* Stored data
--
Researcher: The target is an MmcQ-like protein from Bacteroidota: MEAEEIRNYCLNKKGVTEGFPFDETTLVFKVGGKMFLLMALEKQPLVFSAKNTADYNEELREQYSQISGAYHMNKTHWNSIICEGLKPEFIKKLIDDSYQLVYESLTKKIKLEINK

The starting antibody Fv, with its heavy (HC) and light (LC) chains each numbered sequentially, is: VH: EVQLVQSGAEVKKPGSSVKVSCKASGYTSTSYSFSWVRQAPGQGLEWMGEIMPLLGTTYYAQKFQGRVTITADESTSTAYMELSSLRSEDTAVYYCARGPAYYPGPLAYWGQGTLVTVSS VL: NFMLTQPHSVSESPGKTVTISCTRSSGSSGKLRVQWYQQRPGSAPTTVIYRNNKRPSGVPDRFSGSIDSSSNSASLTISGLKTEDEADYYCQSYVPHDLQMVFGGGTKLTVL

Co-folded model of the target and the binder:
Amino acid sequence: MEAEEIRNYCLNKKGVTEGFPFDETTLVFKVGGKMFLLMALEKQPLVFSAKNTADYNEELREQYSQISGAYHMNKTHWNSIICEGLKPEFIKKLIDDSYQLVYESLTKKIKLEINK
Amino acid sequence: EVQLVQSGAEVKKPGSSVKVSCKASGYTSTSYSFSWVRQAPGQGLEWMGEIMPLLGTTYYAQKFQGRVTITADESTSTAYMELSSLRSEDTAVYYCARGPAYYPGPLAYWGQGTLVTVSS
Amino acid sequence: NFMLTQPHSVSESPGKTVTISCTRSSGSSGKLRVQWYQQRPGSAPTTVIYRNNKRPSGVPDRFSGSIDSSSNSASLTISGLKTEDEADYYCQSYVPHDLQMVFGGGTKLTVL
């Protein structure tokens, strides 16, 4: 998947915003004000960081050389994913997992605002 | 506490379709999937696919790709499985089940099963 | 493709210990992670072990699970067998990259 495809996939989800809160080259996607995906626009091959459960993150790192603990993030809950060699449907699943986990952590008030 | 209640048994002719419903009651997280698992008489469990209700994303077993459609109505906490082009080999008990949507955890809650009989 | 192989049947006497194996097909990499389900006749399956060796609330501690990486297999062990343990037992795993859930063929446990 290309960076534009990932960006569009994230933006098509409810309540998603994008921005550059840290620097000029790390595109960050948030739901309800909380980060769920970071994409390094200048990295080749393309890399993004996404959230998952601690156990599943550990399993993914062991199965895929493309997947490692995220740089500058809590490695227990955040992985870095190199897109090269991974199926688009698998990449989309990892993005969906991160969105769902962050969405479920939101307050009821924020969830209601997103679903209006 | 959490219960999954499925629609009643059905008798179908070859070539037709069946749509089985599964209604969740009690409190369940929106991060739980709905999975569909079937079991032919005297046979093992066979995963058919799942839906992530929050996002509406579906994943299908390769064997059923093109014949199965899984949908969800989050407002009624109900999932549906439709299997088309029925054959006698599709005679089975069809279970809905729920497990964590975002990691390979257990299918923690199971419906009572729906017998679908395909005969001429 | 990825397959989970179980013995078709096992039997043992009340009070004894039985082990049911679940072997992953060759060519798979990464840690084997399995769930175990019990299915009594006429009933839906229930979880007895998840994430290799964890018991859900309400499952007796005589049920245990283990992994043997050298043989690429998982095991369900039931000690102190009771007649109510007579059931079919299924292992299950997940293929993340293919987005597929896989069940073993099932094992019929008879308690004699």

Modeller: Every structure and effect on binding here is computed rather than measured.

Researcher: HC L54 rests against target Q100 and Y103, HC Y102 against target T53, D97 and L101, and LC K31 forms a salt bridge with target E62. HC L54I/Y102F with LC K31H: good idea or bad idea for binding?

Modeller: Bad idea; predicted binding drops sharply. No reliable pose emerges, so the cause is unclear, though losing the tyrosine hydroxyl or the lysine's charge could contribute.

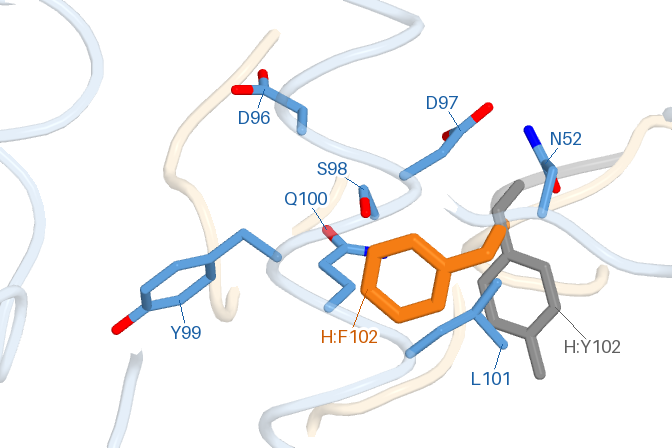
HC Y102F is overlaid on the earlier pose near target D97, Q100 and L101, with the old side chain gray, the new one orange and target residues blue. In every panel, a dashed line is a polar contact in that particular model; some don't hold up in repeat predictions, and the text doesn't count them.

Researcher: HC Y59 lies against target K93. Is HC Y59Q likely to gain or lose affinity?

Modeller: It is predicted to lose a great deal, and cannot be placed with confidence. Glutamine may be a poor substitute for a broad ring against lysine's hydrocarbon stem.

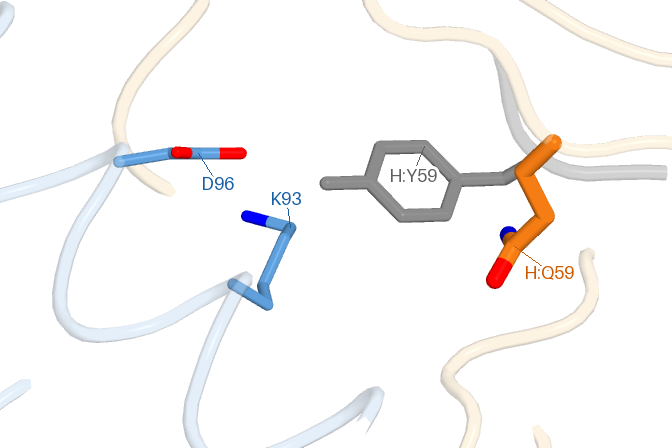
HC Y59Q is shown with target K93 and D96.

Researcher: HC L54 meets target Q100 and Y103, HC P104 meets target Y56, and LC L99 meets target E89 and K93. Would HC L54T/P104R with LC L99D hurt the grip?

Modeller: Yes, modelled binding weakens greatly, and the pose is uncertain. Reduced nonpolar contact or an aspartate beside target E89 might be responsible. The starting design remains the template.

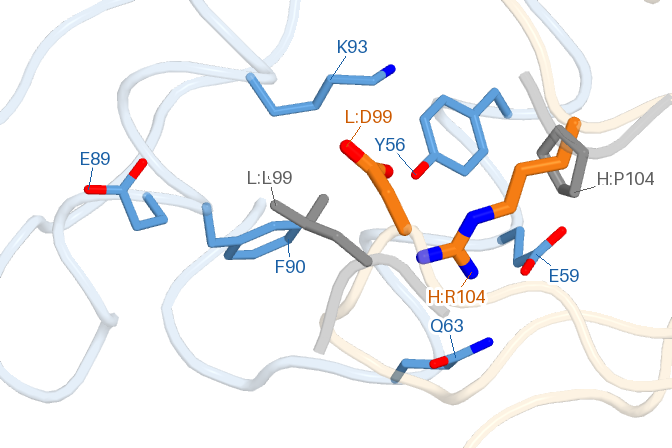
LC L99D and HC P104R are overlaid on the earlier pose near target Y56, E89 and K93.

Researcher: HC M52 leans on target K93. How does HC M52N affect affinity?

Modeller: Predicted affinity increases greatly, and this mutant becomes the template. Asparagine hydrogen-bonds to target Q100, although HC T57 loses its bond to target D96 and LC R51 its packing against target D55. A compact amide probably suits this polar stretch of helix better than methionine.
--
Skipping every picture, transcribe exactly the lines above from the one containing "Researcher: HC L54 rests" through the one containing "Researcher: HC Y59", both included.

Researcher: HC L54 rests against target Q100 and Y103, HC Y102 against target T53, D97 and L101, and LC K31 forms a salt bridge with target E62. HC L54I/Y102F with LC K31H: good idea or bad idea for binding?

Modeller: Bad idea; predicted binding drops sharply. No reliable pose emerges, so the cause is unclear, though losing the tyrosine hydroxyl or the lysine's charge could contribute.

HC Y102F is overlaid on the earlier pose near target D97, Q100 and L101, with the old side chain gray, the new one orange and target residues blue. In every panel, a dashed line is a polar contact in that particular model; some don't hold up in repeat predictions, and the text doesn't count them.

Researcher: HC Y59 lies against target K93. Is HC Y59Q likely to gain or lose affinity?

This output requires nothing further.